Since the global spread of COVID-19, video streaming has emerged as perhaps the most popular and effective tool for maintaining access to arts and culture. Live streamed concerts, online film festivals, virtual gallery tours, Zoom-based performances and workshops, and countless other innovations in digital programming have helped physically-sited arts and culture institutions stay ‘open’, and provided locked-down audiences with desperately needed opportunities for cultural engagement and shared experience.

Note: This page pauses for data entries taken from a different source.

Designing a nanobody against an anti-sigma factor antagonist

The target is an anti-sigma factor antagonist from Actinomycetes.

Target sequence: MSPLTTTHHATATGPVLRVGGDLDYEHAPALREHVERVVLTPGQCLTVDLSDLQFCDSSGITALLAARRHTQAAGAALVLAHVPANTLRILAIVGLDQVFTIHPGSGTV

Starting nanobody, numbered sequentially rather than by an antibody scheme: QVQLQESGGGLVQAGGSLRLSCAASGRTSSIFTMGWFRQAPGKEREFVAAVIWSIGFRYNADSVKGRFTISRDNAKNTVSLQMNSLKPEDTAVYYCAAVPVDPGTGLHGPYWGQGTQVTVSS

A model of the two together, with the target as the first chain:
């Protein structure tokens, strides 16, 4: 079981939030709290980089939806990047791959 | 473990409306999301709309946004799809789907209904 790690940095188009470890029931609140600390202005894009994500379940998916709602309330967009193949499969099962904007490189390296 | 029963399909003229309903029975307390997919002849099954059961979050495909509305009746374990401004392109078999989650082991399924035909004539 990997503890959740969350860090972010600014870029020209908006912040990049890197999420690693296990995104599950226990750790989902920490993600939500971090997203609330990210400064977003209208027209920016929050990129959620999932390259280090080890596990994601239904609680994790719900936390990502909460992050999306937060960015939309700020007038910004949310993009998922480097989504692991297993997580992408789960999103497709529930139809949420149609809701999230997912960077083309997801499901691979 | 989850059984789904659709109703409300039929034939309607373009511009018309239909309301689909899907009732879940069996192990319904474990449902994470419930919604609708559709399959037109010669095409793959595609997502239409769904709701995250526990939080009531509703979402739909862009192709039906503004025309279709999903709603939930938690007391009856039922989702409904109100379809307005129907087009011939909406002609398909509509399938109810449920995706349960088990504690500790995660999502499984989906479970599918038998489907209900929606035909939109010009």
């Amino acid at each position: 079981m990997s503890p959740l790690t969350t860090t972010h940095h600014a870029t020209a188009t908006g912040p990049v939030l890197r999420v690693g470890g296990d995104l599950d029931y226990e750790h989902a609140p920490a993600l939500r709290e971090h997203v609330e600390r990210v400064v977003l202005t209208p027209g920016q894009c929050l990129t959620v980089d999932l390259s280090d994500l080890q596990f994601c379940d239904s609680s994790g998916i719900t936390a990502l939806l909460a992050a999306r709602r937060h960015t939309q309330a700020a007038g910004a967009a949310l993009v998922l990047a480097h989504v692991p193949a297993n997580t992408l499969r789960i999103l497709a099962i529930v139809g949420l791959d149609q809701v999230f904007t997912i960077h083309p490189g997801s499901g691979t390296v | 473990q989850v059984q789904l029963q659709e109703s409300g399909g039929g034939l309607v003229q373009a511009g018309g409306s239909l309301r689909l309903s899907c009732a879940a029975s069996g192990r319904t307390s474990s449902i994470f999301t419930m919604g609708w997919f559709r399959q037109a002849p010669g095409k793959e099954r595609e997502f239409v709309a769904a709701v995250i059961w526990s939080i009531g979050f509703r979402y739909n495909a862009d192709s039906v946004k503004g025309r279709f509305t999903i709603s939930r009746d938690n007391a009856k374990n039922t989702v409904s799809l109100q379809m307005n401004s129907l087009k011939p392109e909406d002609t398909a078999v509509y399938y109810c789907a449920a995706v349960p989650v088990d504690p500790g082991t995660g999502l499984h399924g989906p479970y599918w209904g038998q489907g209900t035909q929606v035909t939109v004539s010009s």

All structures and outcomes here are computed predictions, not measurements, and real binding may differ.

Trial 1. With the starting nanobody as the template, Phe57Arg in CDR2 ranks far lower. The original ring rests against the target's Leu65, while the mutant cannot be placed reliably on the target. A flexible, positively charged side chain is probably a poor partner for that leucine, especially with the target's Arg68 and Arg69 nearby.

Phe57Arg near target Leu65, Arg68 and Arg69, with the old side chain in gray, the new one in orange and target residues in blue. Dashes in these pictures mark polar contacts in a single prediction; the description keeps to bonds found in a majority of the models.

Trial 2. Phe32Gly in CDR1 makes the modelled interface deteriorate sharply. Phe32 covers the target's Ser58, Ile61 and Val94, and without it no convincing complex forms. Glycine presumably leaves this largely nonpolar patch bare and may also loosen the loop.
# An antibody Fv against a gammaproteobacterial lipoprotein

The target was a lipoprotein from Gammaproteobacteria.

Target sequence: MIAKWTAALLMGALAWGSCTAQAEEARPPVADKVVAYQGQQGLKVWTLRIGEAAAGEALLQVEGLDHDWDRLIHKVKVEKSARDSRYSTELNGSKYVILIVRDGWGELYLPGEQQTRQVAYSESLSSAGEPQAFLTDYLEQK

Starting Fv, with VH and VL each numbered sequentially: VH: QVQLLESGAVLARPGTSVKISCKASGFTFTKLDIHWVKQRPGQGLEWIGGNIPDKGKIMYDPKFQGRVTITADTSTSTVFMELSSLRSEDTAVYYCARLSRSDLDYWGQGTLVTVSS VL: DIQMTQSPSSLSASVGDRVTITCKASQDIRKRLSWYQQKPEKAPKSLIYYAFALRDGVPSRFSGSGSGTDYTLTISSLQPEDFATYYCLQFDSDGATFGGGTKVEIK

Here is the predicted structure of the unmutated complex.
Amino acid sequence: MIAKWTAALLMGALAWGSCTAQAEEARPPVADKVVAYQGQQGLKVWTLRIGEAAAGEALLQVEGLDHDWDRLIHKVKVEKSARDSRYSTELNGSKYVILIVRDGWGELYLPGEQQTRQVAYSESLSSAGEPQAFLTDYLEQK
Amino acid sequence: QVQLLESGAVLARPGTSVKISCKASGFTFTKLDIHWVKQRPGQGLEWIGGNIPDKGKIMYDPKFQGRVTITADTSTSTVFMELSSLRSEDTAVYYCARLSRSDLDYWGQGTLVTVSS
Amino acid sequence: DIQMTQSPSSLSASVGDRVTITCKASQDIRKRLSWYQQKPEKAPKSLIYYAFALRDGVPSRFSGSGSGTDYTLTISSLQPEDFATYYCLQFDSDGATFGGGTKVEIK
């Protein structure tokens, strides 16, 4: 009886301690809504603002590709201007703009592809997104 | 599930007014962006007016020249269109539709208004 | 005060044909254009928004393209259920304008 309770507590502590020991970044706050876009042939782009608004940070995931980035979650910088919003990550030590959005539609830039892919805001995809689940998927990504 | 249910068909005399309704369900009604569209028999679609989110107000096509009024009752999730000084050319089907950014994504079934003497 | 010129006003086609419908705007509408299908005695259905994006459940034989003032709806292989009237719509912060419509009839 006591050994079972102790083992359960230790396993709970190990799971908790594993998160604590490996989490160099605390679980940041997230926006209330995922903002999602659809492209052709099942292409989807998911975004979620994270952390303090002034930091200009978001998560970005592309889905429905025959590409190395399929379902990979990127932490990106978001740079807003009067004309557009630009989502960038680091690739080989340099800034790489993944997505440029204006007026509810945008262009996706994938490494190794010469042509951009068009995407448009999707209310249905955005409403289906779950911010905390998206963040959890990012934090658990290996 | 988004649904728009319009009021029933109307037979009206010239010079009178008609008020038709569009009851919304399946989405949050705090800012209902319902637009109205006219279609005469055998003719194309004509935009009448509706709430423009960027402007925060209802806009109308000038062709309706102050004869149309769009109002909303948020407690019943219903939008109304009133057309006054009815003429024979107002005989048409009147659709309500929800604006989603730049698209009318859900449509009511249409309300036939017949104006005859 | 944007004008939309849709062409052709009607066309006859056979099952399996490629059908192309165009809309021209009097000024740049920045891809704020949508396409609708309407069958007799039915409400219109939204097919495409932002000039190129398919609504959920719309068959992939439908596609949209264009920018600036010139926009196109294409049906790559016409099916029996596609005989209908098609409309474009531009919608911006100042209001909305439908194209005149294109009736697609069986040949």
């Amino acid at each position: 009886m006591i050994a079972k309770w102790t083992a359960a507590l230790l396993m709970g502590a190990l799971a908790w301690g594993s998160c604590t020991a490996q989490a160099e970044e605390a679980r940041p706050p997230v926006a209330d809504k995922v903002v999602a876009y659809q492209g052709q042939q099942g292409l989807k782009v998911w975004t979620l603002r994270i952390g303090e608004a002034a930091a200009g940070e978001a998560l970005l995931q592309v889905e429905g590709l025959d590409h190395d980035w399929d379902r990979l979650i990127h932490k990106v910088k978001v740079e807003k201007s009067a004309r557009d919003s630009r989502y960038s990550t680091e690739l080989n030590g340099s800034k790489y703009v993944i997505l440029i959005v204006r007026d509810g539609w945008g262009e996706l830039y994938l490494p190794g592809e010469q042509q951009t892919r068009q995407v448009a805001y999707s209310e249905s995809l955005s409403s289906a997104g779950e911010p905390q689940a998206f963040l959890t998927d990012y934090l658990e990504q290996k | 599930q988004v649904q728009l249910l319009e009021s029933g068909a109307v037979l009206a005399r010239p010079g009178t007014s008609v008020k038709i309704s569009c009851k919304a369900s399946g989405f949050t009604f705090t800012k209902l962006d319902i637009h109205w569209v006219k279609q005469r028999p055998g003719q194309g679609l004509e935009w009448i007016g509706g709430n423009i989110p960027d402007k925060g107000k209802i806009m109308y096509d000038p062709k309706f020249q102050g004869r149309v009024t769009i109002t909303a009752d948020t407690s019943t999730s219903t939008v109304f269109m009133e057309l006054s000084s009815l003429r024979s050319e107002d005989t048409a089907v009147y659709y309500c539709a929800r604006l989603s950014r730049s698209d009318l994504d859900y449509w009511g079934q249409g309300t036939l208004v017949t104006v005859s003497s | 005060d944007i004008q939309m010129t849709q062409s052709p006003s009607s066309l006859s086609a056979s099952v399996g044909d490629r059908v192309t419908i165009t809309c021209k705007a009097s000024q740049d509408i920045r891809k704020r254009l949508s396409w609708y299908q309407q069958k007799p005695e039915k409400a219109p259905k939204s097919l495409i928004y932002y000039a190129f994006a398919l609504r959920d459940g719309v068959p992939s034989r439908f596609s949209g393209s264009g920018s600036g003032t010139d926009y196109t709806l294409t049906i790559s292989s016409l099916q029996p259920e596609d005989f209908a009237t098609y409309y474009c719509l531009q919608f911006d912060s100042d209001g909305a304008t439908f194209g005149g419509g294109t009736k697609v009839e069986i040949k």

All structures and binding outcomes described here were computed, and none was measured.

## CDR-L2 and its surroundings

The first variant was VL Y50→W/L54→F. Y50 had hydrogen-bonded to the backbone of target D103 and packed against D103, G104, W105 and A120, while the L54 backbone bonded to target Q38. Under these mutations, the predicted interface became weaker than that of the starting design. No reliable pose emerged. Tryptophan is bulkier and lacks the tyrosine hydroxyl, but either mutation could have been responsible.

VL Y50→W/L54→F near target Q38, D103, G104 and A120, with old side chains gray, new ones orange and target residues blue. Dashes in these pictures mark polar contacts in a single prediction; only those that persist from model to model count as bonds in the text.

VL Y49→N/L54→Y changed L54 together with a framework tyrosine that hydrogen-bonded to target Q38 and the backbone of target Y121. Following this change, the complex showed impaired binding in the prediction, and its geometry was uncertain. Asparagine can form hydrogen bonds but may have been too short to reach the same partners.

The recent outpouring of creative alternatives to physically-sited events has also lifted former geographic and economic constraints on who can access arts and culture. The lessons being learnt through current crisis-driven innovations in digital delivery could – if gathered, consolidated, and channelled into sector-wide discussion and action – help provide arts and culture organisations with the resilience and agility needed to adapt their business models to a post-COVID landscape. They also present a unique opportunity for them to engage with new and more diverse audiences.
This project – developed in collaboration with Arts Council England (ACE) and digital support agency The Space – focuses on providing arts and culture organisations of all sizes and from across the UK with specific, practical knowledge about how to manage their digital programming.